* TASK DETAILS
Return every line of the entries that includes the word "this".

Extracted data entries
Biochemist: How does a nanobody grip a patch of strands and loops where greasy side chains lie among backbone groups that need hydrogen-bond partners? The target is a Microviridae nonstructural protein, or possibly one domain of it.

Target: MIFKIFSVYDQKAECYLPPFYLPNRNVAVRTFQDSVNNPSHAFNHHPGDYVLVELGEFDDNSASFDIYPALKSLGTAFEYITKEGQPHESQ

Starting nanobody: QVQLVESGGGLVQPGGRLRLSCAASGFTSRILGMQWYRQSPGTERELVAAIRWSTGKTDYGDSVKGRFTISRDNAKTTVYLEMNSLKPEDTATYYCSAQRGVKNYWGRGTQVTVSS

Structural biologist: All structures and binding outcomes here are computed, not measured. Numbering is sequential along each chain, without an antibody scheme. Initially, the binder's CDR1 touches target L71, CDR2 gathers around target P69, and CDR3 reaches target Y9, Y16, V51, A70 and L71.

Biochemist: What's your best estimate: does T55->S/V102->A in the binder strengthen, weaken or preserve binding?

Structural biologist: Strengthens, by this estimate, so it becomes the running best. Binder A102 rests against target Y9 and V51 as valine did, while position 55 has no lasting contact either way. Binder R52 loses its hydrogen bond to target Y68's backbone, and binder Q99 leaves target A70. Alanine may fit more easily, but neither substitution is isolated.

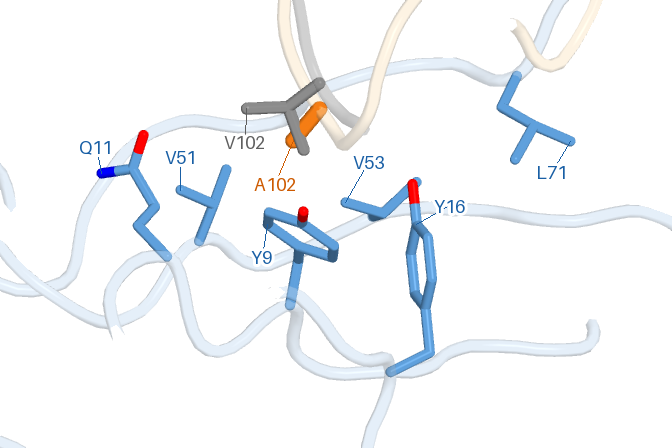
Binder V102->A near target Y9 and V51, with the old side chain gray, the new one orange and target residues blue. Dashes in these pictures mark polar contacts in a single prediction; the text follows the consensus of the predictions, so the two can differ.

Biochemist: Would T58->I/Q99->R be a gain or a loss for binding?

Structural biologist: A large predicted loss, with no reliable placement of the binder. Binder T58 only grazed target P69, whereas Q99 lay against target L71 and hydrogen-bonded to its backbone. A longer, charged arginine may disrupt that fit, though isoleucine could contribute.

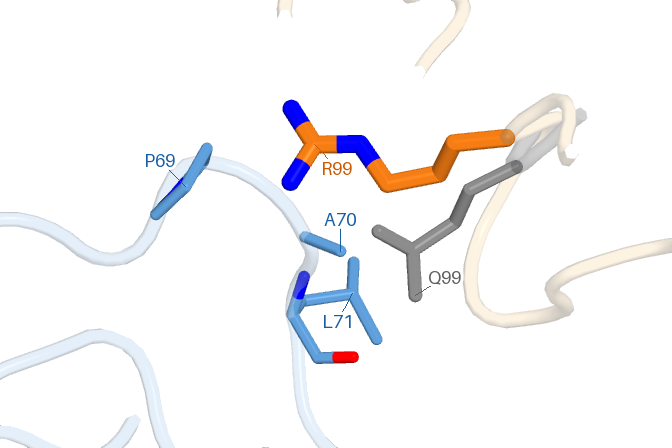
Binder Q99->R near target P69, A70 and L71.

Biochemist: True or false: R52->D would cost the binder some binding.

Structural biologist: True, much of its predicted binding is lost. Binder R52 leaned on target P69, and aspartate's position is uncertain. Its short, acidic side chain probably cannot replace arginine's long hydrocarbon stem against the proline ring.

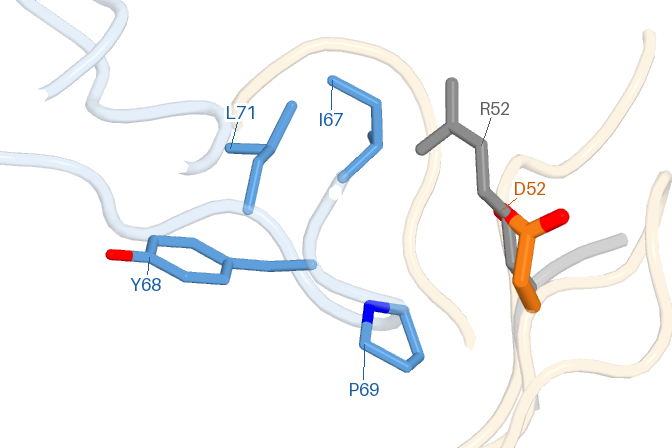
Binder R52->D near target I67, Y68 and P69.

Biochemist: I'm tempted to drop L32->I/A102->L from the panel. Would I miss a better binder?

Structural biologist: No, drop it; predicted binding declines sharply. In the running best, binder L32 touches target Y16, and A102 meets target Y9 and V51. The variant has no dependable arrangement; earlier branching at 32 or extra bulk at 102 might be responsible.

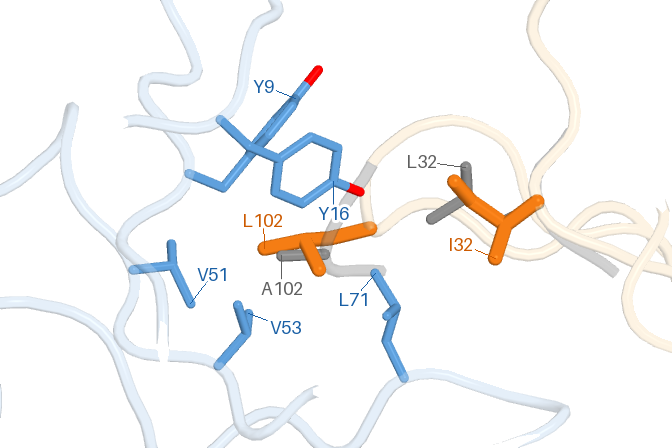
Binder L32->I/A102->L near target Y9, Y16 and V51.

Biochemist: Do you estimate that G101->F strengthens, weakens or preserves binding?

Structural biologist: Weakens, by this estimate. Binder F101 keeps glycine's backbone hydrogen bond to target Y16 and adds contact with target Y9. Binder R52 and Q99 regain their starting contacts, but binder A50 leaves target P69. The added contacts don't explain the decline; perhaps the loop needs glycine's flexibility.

* RESPONSE BELOW
Structural biologist: Strengthens, by this estimate, so it becomes the running best. Binder A102 rests against target Y9 and V51 as valine did, while position 55 has no lasting contact either way. Binder R52 loses its hydrogen bond to target Y68's backbone, and binder Q99 leaves target A70. Alanine may fit more easily, but neither substitution is isolated.
Structural biologist: Weakens, by this estimate. Binder F101 keeps glycine's backbone hydrogen bond to target Y16 and adds contact with target Y9. Binder R52 and Q99 regain their starting contacts, but binder A50 leaves target P69. The added contacts don't explain the decline; perhaps the loop needs glycine's flexibility.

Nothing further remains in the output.